→ Work instruction
Please count the lines of the data that contain "DPIEEMGELHGFTDEQKAVFKSLRNATKKVLELMKKLGYSEEERNKVRVKAKILSLYIFADFVEGR" and state only the total.

→ Data to use
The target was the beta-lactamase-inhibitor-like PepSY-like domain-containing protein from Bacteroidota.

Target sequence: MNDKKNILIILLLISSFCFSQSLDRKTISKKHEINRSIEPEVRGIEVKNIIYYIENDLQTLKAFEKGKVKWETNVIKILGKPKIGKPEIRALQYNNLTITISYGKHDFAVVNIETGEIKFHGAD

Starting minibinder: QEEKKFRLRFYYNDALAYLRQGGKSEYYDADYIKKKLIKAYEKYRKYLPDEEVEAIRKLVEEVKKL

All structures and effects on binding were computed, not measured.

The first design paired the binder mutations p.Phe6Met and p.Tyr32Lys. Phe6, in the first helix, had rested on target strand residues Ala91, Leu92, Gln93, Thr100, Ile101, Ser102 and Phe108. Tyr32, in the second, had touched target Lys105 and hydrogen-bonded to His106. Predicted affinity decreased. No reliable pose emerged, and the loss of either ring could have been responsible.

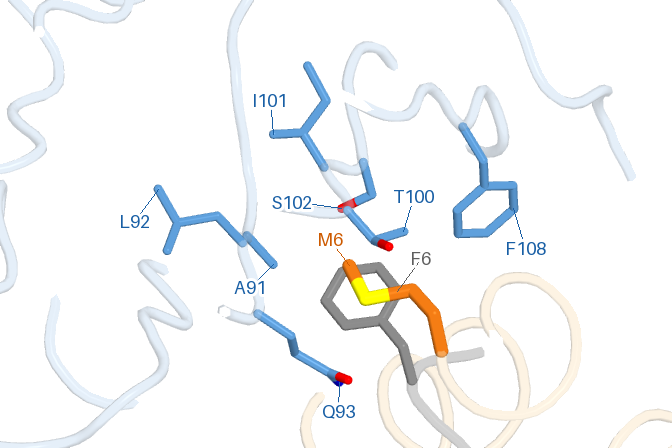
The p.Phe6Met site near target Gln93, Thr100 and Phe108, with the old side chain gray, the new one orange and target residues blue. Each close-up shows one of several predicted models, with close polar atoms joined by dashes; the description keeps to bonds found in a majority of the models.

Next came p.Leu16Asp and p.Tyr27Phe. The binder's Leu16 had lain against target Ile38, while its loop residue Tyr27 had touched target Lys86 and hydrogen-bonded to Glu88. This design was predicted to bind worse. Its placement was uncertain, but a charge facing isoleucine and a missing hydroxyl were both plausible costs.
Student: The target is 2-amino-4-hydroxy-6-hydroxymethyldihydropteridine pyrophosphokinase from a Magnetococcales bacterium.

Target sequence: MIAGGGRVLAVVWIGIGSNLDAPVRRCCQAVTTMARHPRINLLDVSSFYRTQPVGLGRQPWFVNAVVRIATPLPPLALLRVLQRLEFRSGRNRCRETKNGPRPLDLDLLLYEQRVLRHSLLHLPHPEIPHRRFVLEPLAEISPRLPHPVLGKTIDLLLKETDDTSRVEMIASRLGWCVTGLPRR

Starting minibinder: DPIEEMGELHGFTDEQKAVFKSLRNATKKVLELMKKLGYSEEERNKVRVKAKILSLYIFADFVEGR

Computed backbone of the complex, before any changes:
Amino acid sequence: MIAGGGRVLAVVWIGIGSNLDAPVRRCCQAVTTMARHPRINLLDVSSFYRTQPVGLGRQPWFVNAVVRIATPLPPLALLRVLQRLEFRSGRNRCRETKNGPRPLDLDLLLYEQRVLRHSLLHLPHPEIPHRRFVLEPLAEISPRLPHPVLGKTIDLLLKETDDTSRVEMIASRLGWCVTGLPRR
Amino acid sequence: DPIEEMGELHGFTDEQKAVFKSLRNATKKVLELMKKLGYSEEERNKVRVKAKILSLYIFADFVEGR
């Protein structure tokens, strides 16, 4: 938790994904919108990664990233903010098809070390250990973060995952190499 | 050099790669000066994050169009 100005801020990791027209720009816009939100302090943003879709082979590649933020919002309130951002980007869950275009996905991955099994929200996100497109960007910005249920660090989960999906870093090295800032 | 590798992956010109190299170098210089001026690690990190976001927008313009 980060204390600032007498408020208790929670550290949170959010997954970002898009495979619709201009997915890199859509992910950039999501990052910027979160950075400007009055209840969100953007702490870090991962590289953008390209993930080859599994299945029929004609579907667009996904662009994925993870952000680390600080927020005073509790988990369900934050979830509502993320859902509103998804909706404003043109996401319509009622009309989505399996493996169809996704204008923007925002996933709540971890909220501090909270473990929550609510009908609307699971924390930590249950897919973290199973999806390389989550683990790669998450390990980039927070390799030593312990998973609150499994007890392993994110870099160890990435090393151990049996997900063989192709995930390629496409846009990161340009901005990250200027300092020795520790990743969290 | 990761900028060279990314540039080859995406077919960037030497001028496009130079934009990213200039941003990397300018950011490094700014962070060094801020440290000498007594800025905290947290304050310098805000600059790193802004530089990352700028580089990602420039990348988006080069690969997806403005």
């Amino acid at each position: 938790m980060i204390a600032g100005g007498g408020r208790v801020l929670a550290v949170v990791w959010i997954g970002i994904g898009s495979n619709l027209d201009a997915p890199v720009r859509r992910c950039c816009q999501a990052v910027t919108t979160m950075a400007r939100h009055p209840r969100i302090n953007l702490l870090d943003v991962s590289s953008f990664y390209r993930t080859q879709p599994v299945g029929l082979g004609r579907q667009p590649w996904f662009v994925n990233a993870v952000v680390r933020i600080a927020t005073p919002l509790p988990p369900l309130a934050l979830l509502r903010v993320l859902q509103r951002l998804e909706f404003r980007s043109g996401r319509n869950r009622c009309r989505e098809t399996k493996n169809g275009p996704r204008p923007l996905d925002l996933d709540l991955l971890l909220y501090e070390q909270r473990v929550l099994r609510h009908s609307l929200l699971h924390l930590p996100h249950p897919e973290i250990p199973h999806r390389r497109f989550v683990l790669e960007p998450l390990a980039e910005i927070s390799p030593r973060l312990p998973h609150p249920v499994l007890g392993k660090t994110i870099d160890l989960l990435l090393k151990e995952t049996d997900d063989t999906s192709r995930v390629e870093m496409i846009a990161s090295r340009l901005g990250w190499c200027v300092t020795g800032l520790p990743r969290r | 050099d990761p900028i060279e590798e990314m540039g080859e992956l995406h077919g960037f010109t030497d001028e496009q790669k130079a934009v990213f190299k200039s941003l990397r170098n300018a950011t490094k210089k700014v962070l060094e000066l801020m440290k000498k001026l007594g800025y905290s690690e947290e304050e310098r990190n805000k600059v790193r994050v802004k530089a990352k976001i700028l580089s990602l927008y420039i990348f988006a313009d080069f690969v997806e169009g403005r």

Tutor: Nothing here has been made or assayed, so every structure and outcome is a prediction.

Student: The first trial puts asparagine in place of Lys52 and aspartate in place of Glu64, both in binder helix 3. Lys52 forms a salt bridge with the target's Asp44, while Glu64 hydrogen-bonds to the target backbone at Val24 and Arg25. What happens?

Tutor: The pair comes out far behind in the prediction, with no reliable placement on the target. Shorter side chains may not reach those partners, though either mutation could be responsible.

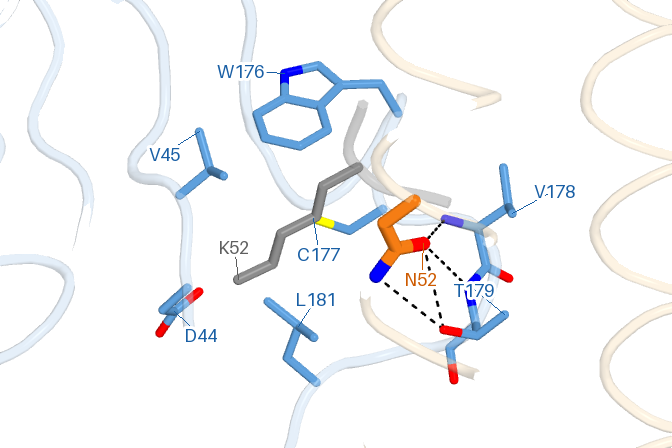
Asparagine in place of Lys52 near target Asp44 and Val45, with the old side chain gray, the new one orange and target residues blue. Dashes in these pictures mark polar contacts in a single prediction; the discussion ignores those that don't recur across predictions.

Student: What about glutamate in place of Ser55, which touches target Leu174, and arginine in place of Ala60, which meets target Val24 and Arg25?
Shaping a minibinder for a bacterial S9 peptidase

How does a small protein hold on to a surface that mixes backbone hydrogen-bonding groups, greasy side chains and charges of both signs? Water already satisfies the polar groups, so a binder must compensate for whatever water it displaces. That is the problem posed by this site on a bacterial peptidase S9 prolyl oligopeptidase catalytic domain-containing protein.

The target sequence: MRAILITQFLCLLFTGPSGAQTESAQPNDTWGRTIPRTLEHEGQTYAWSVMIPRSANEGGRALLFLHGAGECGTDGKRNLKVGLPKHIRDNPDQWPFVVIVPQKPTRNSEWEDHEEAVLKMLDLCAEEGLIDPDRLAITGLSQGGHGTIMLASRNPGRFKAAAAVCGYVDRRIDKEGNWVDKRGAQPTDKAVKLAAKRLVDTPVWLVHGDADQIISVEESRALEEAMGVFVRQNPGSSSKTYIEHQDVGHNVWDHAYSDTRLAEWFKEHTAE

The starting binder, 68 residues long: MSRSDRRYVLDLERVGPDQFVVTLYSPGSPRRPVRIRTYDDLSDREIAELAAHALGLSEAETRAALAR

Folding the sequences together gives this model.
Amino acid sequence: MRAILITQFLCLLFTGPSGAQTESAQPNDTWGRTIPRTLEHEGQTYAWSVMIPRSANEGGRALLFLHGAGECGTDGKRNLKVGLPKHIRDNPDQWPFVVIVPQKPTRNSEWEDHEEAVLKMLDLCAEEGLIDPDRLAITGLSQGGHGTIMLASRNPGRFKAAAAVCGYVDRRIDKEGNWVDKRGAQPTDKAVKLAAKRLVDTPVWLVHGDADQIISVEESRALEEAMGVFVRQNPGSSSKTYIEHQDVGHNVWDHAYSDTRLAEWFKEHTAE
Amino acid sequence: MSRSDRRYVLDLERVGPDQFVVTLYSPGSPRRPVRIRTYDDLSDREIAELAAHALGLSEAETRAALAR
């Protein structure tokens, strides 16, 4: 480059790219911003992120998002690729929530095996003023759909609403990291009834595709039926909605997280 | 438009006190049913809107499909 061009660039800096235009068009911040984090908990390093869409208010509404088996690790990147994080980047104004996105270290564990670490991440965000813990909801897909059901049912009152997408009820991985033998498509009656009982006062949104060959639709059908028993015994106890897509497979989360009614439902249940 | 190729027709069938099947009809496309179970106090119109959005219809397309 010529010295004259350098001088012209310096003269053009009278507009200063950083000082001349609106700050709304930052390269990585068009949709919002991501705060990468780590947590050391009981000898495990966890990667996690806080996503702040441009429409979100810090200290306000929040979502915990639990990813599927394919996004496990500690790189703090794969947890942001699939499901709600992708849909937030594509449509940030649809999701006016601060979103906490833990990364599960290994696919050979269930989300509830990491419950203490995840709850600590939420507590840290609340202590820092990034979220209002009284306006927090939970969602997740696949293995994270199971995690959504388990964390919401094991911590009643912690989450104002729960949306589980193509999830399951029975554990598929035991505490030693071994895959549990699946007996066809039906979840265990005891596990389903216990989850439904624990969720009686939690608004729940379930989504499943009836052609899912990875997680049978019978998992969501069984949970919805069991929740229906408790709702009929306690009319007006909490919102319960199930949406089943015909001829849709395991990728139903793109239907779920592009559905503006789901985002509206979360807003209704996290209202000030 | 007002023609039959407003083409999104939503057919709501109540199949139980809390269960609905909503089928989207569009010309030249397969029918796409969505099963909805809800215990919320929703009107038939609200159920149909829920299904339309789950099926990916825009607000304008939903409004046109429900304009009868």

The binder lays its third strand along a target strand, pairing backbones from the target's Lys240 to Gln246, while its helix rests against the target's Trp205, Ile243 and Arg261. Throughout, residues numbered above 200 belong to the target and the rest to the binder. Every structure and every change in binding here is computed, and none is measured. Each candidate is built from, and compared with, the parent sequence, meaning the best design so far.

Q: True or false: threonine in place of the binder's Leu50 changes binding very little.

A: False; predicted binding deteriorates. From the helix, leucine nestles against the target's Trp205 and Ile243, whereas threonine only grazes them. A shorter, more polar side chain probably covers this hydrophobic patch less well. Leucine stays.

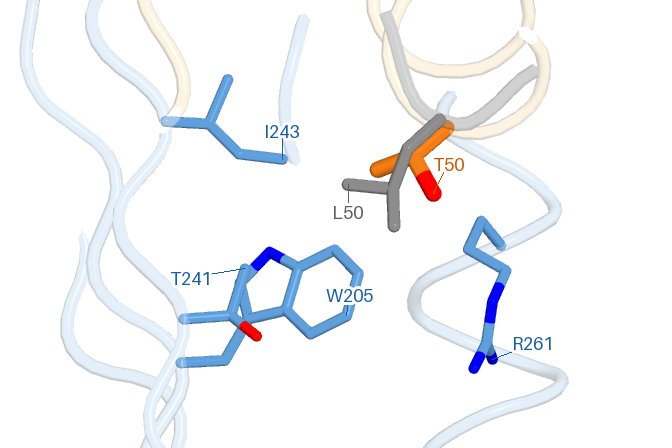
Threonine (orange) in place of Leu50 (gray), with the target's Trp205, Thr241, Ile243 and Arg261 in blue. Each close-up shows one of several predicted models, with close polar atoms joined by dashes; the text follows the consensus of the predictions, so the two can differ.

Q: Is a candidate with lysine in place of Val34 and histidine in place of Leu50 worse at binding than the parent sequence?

→ Finished task
2